多少次在睡前輕叩心扉:生活是什麼?是生命和活力的理解麼?還是紅塵過客的一次旅行?是男人商場酒杯的碰撞?還是巧婦手裏的鍋碗瓢盆?一次次詰問之後我發現自己什麼都不是,卻把倔強的脖頸套進生活的枷犁。既食人間煙火,必經風霜雨雪,再簡單不過的道理,隻是常常深陷來自骨子裏的那份多愁善感而無法自拔。
每個人都會帶著這樣或那樣的困惑走過生命的暖春盛夏,甚至有些到生命終結之日也不能釋然。因為如此,我們便總是站在冬季的門檻上眺望春季,在酷熱的時候開始懷念秋的涼爽,在秋的蕭條中又想念春的柔媚,周而複始。
如沙漏般逝去的日子時刻在提醒我,曾經為我撐起一片沒有委屈的天空的人永遠的走了,再也沒有人願意為我擋住焦灼的陽光。是的,記憶的傷疤流著殷紅的血液,每每在夜深人靜時想要舔舐包紮,卻越加疼痛。鐫心銘骨的痛,隻為一生一世的親情。一把黃土地距離竟然如此遙遠?每一次想起都恨不得把自己撕成碎片。曾恨極了酒精入口穿腸時的辛辣,卻毒癮般愛上那徹底的醉。醉了,無欲無求、無愧無恨,隻是沉沉地睡去,不必像在半醒半醉時踩著迷離的腳步拾起一塊破碎的布條,便當做昂貴的綾羅綢緞來修補破碎的心門。痛抹滅不了我對親情的眷戀,黑色的2007、2008年,耗盡所有的勇氣與毅力才趟過青春的沼澤地。
青春是美好的,我願意一輩子都與青春糾纏不清,我的文字裏時時刻刻都寫滿青春的字眼,即使我清楚地知道自己的青春正在鍵盤劈裏啪啦的敲打聲中逝去。
二十幾年歲月,已證明我不是天之驕子,每一道幸福的城牆都要自己親手構造,又何必指望別人帶來幸福?縱使我沒有驕人的容貌、傲人的才氣,我還是會為這份卑微的幸福踽踽獨行在茫茫天宇。
普通如我,衣著淡雅深居陋室不聞影星豔史,啜飲淡味花茶不問他人風花雪月。翹盼一把明亮的鑰匙,開啟我鏽蝕的窗,翹盼一把鋒利的刀,鐫刻一份真實給自己。
正如同桌所說,正確對待生離死別,雖然我不讚成他的命中注定之說法。
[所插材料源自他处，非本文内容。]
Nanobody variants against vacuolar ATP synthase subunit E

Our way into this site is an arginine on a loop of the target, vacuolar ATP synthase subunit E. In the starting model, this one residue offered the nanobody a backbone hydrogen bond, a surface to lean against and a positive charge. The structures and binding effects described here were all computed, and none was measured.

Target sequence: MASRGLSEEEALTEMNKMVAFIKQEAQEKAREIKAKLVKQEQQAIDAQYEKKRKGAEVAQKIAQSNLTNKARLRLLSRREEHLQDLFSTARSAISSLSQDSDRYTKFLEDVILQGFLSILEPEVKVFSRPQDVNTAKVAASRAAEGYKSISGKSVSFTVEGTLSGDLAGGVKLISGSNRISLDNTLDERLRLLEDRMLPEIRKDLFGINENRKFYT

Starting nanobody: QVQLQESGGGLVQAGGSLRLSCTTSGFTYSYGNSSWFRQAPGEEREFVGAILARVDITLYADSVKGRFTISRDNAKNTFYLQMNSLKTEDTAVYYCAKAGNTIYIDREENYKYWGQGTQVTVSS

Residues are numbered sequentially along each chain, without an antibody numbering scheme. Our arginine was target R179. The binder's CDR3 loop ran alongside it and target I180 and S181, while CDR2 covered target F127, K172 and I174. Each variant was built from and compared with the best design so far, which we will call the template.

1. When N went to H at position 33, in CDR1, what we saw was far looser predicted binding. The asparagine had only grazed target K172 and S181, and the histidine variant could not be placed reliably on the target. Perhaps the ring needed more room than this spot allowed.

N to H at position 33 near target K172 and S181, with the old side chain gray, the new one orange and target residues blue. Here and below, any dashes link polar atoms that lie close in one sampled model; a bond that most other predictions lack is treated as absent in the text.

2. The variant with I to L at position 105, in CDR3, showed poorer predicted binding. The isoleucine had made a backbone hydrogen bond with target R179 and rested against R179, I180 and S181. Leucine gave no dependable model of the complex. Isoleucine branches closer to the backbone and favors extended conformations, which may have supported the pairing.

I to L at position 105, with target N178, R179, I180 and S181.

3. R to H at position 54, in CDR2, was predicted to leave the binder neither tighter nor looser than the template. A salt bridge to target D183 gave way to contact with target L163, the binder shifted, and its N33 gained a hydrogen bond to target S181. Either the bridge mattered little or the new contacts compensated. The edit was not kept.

但我已發現,人生就是這麼回事:有些人,有些事,無論怎樣竭盡全力都是留不住的,就像無論岸邊的奇花異草怎樣的美麗芬芳,也留不住江河追尋大海的步伐。隻要盡力了,又何須自哀自憐、長籲短歎呢?該來的終會來,該去的也終會去,起起伏伏便是人生。活著的時候認真生活、努力工作、真誠待人,少點抱怨。
與其為被雨淋成落湯雞而煩惱,何不在人生之路備一把遮雨蔽惱的傘?既然不能改變生老病死的定律,何不從現在開始珍惜身邊的一切?既然害怕車禍的恐懼,何不在下次過馬路時小心翼翼?既然如此討厭雨天,何不在雨天換一身色澤亮麗的衣服?既然不能選擇自己的出身,就努力改變自己的命運!這一切做到了,待時間老人拄著拐杖來到夕陽身旁時,你會驚喜地發現,自己生如夏花之燦爛,死如秋葉之靜美。即便不是,也是死而無憾!
七月,為自己虛構一場雪
沒事的時候,仍然喜歡立窗前。任意識在七月的風裏穿梭來往。
一直喜歡夏,是因為自己一直喜歡水,我一切美好的記憶都鋪在家門口的那條河床裏。
此去經年,我想,再也沒那般好時光了。
去年春節回家的時候,再去小河,河床早就沒了碧綠,隻剩滄桑,到處漂著腐爛的味道,感覺時光瞬間老去。
然則,那河確實是曾經的那條小河。小河沒錯,我也沒記錯,那到底是誰錯了呢?
七月的天空,是盡致的藍,藍得有些肆虐。
我開懷念,冬天那灰蒙蒙的天來。